Twilight had settled on the city, humid and heavy and speckled with the glow of streetlamps. She and Beatrice Henry—¬ Beatrice Bluebird, as she was known at the Nightingale, where she sang six nights a week—¬ moved through it with the practiced carefulness of two women who were used to navigating New York’s streets alone. Their steps were quick, but their eyes were quicker, always on the lookout for a man who might be trouble or a cop who might be trailing them.
The Nightingale paid off the police weekly, like any other dance hall or juice joint. But everyone who worked there knew to be wary just the same.
It was that wariness that sent a prickle of warning down Vivian’s back when they were two blocks from the Nightingale’s back entrance.
“Bea—¬ ” Vivian tossed out a hand to stop her friend in the middle of the sidewalk. A few steps ahead of them, a cat yowled as it ran out of a narrow alley. “You hear that?”

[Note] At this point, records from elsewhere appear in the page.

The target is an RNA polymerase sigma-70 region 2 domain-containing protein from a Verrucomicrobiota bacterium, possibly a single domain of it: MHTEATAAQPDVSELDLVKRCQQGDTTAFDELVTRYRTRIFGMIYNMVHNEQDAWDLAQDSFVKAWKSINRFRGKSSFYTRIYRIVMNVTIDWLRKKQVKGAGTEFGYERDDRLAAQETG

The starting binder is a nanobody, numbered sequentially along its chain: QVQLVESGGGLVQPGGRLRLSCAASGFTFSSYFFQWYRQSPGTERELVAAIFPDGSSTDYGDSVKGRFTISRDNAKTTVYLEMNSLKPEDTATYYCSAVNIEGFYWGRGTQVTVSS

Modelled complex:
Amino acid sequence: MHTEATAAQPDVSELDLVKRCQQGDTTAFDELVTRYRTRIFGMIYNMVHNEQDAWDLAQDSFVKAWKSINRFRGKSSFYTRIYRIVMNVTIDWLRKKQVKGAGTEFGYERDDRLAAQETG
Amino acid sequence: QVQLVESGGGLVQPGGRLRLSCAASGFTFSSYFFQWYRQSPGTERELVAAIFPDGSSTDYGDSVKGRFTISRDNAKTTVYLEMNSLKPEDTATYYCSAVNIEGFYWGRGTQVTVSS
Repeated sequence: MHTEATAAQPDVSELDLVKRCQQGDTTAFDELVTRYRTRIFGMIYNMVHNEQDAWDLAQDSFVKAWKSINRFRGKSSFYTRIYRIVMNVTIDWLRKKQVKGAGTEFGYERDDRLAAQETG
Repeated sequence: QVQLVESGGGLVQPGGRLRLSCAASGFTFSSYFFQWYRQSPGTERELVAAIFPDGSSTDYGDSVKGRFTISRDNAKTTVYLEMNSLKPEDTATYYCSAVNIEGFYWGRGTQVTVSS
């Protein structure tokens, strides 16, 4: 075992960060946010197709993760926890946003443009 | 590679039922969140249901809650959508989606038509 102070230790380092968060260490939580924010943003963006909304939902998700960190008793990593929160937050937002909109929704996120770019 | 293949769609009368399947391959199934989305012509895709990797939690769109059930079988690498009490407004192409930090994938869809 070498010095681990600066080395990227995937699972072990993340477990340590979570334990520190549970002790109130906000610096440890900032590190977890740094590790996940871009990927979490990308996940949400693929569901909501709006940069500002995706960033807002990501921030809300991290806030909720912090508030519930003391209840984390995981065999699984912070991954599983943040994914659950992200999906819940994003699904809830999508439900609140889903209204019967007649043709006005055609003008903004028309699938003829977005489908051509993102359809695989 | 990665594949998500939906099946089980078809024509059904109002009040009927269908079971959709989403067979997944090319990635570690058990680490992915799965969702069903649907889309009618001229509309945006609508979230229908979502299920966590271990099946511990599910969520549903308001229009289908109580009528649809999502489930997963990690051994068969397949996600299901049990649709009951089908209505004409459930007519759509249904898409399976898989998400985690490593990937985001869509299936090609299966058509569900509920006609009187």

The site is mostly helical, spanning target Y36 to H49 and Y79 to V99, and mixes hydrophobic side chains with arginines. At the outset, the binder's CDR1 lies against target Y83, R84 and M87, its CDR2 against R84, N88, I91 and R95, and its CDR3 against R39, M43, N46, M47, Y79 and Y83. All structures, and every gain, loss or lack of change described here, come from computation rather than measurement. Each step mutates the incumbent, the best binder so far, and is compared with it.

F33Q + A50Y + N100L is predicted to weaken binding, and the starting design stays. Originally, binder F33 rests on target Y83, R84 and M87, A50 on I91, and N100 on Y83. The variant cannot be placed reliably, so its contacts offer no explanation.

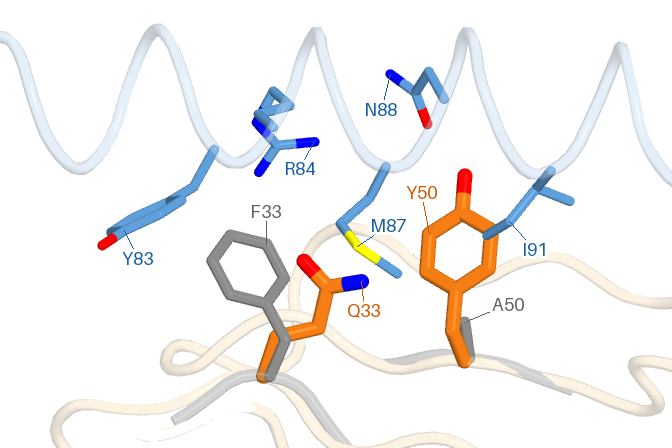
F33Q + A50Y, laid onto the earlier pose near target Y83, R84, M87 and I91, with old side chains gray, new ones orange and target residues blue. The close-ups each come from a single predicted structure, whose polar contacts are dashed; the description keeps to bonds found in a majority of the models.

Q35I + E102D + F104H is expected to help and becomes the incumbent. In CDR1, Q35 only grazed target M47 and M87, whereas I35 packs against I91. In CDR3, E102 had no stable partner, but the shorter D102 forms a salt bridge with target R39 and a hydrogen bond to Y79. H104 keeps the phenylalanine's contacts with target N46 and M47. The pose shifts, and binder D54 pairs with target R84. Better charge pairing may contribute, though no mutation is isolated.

For a moment, the only sound out of the ordinary was the distant grumble of thunder. Then Vivian heard it again.
“Look a little closer, pal.” The voice was low and menacing, snaking out of the shadows and clearly not meant to be overheard. “I want to make sure you and me is on the same page.”
“Viv—¬ ” Bea hissed, but Vivian couldn’t help herself; she took a step forward, just enough to peek down the alley.

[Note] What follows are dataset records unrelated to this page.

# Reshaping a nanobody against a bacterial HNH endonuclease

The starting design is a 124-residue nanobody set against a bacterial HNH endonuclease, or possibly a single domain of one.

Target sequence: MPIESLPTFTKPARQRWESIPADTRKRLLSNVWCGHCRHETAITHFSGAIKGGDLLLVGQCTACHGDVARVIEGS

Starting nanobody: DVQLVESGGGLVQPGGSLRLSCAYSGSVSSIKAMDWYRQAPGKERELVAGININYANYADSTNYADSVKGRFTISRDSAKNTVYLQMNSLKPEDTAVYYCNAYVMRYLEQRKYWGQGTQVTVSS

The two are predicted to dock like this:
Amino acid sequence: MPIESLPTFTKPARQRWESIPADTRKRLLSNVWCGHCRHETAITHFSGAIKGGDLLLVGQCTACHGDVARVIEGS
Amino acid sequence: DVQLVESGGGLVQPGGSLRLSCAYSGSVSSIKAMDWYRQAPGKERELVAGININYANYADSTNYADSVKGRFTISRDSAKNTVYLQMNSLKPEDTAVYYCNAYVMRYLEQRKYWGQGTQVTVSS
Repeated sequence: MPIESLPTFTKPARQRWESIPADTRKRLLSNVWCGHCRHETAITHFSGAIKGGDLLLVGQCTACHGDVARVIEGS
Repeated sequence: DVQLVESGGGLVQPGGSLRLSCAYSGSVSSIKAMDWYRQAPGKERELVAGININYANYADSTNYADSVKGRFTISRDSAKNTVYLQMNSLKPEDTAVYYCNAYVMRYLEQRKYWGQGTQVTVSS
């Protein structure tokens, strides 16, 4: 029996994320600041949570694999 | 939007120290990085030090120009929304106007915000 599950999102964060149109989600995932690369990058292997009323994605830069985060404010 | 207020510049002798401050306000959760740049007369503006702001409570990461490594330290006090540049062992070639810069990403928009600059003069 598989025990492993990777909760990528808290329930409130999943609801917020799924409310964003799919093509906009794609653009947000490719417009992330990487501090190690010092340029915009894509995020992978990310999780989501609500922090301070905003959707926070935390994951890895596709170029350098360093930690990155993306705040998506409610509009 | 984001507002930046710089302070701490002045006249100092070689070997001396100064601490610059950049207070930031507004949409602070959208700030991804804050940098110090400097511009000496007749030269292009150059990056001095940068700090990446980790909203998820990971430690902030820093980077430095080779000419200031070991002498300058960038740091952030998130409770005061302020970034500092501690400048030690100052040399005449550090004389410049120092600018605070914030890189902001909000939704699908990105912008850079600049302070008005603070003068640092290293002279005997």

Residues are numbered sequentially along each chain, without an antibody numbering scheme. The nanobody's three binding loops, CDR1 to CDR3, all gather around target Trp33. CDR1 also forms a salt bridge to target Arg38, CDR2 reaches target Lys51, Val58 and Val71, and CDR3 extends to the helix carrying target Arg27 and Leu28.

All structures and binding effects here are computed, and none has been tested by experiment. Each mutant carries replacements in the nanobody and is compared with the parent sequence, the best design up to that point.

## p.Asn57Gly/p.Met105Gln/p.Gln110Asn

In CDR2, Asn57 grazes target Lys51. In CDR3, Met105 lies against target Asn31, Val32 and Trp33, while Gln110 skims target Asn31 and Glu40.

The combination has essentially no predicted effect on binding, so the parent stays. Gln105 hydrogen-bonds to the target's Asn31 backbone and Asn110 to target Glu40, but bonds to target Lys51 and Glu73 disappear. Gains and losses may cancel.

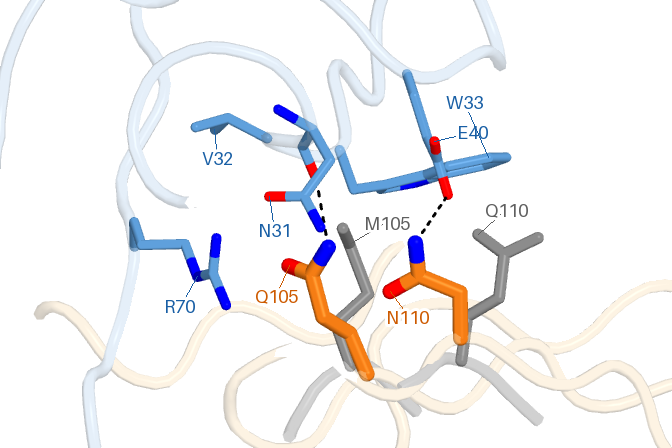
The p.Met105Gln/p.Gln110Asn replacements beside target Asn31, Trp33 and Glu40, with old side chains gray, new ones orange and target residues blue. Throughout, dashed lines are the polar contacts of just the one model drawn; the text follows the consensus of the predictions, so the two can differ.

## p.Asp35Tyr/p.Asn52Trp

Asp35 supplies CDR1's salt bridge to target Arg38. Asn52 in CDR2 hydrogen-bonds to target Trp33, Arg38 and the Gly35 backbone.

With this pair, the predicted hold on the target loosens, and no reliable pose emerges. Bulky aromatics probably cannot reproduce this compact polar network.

Halfway down the narrow stretch of filthy brick walls, two men were just visible in the fast-¬ fading light. One had his back against a wall. He was the taller of the two, but he still shrank back from the menacing bulk of the second figure. That one loomed toward him, his wide shoulders cutting off any escape as he shoved some kind of paper toward the nervous man’s face.
“—told you, when I have something, I’ll let you—”
The menacing man shoved him against the wall, the gesture nearly careless enough to hide the violence of it. The voice broke off with a grunt of pain, but it had been enough. Usually, Vivian would have stayed far away from anything that sounded like a beating and wasn’t her business. But she recognized that voice.
“Don’t interrupt,” the menacing man snarled. “My boss don’t take kindly to rude fu—”
“It’s Spence,” Vivian hissed.
Bea tried to pull her away. “It’s not our business. We can tell Silence or Benny,” she whispered, naming two of the bruisers who worked at the Nightingale keeping customers—¬ and anyone else who needed it—¬ in line. “They’ll come handle it.”
“That’ll take too long.” Vivian shook her head, pulling away from Bea’s cautious hand and running down the alley toward trouble. “Hey! Leave him alone!”
The bruiser barely glanced over his shoulder at her, just cocked his fist back and drove it, almost casually, into the nervous man’s stomach. He doubled over, heaving and gasping for air, as his assailant tipped his hat mockingly. “We’ll be seeing you soon, boyo. You can count on it.”
He was gone before Vivian could reach them. She stood, panting and staring at the gap between buildings where he had disappeared. A drizzling rain began to fall, plastering her hair against her cheeks. She wasn’t dumb enough to go after him.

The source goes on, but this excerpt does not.